In the future, traders may not need to wear telephone headsets, as they move headlong onto the internet and online business-to-business operations. Enron created EnronOnline, which they describe as "the world's largest ecommerce web site for global commodity transactions." Enron's new worldwide ecommerce arm traded over $330 billion in commodities last year, mostly in electricity and natural gas. And in 2000, Dynegy created DynegyDirect, designed to "enable Dynegy to execute its long-term strategy to become a leader in the converging energy and communications economy." These online business-to-business operations allow a greater reach for trading in a variety of commodities, from risk management on the weather to emissions allowances, around the world, at any time of the day or night.

But does the trading in virtually any type of commodity, much of it unregulated, help consumers, or does it just increase the profit margins of the large market makers engaged in the trading? Skilling, Enron's CEO, has no doubt about the effectiveness of the marketplace. "We're working to create open, competitive, fair markets. And in open, competitive fair markets, prices are lower and customers get better service. We are the good guys -- we are on the side of angels."

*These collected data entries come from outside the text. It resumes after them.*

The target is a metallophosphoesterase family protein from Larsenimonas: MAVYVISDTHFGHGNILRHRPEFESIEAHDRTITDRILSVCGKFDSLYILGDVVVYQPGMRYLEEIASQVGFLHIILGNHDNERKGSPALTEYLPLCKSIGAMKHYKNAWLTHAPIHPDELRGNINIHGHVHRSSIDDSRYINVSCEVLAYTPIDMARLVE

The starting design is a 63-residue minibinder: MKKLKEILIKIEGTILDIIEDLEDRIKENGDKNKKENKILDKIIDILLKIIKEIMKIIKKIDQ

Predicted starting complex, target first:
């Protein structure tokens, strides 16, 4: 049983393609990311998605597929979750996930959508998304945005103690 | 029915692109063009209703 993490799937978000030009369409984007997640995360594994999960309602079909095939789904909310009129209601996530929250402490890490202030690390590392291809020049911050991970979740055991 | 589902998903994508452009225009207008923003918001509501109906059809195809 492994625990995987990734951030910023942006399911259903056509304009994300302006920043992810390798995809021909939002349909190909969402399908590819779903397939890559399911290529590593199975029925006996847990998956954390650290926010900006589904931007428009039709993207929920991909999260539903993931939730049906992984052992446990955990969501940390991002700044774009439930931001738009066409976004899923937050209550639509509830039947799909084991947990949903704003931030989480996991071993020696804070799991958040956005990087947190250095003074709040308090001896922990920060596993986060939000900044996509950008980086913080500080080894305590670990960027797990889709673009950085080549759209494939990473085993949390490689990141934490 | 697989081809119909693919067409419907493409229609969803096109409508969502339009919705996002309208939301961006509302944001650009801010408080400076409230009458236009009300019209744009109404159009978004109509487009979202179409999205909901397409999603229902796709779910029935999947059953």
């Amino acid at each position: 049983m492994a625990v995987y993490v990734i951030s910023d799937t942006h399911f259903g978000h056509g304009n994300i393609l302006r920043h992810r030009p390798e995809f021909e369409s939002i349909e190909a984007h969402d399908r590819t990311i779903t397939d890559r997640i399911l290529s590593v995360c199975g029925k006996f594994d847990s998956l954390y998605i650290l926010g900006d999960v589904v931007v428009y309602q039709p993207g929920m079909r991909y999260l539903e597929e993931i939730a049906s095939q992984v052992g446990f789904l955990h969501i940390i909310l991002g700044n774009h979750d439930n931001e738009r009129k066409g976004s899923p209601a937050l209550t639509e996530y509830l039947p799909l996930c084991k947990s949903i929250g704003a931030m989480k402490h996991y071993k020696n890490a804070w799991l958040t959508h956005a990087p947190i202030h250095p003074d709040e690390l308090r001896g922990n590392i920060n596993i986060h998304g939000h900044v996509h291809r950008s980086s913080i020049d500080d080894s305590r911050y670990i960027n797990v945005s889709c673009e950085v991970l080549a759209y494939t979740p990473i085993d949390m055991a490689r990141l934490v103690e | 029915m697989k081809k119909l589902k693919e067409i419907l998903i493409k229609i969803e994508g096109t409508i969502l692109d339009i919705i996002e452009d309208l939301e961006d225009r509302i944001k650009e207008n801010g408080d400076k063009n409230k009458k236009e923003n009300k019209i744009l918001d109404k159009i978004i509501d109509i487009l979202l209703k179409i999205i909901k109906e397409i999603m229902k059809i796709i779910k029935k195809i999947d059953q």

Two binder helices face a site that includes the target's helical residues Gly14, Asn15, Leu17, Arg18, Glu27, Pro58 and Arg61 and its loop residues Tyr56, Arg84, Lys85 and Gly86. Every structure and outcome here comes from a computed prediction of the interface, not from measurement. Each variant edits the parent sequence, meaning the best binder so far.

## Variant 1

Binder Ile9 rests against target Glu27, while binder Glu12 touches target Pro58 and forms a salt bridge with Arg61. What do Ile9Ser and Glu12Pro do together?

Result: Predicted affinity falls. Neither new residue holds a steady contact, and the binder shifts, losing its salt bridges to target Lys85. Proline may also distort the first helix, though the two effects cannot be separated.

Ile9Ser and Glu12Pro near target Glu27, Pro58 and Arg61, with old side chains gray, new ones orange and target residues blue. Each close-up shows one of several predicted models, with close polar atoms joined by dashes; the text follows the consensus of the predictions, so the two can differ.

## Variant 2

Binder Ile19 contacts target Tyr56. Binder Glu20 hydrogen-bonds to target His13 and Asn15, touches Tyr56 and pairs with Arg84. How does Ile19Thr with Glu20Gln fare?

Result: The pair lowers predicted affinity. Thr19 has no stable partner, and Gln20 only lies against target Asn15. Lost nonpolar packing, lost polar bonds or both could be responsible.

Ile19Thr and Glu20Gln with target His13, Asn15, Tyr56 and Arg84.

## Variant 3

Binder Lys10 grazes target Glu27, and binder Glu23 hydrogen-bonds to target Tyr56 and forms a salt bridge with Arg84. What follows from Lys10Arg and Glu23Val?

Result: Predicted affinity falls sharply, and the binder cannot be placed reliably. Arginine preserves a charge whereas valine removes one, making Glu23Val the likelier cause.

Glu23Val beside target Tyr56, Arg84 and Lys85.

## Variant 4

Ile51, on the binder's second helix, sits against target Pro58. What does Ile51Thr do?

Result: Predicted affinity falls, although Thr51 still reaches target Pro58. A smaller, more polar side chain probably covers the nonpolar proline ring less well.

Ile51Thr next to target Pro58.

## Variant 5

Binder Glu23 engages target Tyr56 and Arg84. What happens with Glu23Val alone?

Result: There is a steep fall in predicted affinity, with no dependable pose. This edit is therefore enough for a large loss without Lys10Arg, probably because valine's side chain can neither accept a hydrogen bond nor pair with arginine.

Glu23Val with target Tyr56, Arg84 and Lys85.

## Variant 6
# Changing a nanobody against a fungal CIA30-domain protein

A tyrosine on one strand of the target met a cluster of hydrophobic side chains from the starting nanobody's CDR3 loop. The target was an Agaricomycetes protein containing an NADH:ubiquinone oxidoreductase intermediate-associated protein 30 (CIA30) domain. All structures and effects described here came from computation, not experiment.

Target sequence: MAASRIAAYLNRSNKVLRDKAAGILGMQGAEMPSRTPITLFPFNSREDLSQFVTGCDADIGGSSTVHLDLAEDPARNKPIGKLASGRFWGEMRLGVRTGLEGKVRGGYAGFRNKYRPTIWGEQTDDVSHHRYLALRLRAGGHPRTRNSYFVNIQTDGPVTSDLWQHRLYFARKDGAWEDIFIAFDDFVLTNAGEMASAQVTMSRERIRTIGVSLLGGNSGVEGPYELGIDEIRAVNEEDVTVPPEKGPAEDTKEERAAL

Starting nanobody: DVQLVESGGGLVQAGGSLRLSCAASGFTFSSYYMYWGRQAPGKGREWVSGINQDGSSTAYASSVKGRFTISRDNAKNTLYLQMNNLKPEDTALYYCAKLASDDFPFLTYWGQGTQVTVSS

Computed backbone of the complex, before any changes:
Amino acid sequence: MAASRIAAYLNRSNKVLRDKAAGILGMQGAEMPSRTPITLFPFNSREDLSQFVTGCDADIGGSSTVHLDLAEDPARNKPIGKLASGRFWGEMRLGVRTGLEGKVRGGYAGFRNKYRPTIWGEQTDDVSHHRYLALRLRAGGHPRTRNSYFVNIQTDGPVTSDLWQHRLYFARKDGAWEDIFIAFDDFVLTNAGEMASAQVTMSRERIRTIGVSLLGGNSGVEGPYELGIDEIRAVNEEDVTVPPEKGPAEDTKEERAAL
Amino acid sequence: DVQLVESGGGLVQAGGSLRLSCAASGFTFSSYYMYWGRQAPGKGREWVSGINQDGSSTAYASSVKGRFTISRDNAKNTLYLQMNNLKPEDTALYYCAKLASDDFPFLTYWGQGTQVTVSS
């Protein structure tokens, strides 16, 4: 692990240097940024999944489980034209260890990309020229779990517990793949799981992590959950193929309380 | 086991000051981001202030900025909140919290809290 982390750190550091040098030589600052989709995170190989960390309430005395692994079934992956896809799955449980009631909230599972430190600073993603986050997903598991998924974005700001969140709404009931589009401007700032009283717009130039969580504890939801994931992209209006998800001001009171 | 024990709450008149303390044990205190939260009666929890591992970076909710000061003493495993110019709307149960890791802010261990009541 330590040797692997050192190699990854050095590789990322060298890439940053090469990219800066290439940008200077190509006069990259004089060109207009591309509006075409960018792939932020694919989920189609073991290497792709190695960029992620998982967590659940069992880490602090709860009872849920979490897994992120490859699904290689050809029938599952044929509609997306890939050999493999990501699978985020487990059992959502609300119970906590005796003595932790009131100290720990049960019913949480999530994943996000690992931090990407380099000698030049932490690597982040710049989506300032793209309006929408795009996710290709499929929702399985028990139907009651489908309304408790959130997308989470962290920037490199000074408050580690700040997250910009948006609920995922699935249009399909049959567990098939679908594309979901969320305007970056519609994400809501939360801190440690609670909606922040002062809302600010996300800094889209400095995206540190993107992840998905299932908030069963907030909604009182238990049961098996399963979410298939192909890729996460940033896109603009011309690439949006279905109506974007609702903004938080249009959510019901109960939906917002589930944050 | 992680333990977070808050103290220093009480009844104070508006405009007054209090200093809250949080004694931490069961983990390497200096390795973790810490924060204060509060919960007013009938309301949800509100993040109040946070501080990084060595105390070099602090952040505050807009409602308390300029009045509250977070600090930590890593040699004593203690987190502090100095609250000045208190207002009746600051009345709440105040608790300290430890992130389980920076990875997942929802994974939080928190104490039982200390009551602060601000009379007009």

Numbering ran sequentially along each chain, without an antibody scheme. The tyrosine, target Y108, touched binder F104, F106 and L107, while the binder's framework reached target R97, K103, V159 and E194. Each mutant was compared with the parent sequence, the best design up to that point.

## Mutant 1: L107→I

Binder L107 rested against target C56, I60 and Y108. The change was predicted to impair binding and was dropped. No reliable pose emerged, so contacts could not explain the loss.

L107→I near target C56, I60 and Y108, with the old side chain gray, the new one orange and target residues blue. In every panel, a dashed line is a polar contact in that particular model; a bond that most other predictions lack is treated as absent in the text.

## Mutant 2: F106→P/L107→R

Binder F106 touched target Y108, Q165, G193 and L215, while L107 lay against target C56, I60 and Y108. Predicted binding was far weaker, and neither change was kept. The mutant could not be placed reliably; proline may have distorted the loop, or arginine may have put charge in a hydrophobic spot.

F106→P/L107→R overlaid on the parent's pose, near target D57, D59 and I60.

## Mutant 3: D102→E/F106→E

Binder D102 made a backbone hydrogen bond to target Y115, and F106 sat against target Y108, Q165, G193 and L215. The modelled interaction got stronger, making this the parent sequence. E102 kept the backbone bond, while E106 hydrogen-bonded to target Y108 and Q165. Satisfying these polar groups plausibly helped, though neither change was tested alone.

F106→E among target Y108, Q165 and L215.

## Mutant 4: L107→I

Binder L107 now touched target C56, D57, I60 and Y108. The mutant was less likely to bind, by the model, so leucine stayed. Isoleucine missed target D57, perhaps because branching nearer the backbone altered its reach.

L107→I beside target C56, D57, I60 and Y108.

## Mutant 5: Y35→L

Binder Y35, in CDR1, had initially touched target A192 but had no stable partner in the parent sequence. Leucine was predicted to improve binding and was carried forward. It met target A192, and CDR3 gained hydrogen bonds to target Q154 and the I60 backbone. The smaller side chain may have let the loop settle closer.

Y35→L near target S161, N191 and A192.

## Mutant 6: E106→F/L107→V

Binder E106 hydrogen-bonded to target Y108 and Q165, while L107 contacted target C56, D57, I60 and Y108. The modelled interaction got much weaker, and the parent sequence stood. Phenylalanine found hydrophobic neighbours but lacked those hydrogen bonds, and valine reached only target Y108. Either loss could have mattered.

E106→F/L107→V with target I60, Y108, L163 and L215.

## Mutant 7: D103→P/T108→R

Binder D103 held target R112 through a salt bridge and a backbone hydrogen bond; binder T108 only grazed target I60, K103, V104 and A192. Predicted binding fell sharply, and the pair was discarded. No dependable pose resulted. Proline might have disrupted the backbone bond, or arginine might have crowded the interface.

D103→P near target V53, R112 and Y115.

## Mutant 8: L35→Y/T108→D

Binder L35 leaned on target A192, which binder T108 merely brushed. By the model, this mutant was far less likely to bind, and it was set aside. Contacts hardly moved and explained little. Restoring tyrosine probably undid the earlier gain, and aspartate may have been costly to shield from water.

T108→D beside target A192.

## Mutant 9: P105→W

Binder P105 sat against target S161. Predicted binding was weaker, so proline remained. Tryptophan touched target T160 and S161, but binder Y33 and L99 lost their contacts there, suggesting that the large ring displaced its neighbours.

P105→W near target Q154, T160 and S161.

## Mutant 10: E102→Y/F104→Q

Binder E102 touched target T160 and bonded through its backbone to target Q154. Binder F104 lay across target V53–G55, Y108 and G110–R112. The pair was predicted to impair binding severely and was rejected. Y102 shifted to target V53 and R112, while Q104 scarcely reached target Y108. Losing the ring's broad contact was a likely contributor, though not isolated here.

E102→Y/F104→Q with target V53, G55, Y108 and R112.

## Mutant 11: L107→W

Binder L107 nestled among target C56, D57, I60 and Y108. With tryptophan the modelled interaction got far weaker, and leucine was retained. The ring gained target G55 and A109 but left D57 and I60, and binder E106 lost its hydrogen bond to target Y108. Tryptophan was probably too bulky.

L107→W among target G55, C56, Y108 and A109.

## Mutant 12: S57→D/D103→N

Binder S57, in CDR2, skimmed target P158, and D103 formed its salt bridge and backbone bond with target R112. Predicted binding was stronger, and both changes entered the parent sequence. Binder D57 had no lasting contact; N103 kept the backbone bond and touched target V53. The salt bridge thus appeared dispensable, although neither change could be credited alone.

Ratepayers in California may not see Enron and other energy companies as angelic, but as economist Frank Wolak points out, "You can't blame the Enrons. That's what they do. They try to make as much money from the money that they get invested."

With the ongoing electricity crisis in California, these new markets are attracting a lot of attention. Many consumers, who did not know or care that the price they pay for energy is in some way impacted by a trading floor in Houston, are starting to pay attention to activity that up until this point has been relatively free of scrutiny. As the veil is lifted on some of the unregulated trading activities, and more questions raised about their conduct in these obscure markets, the new new businesses may find more roadblocks on their way to large profit margins -- if the regulators can figure out how they're making the money.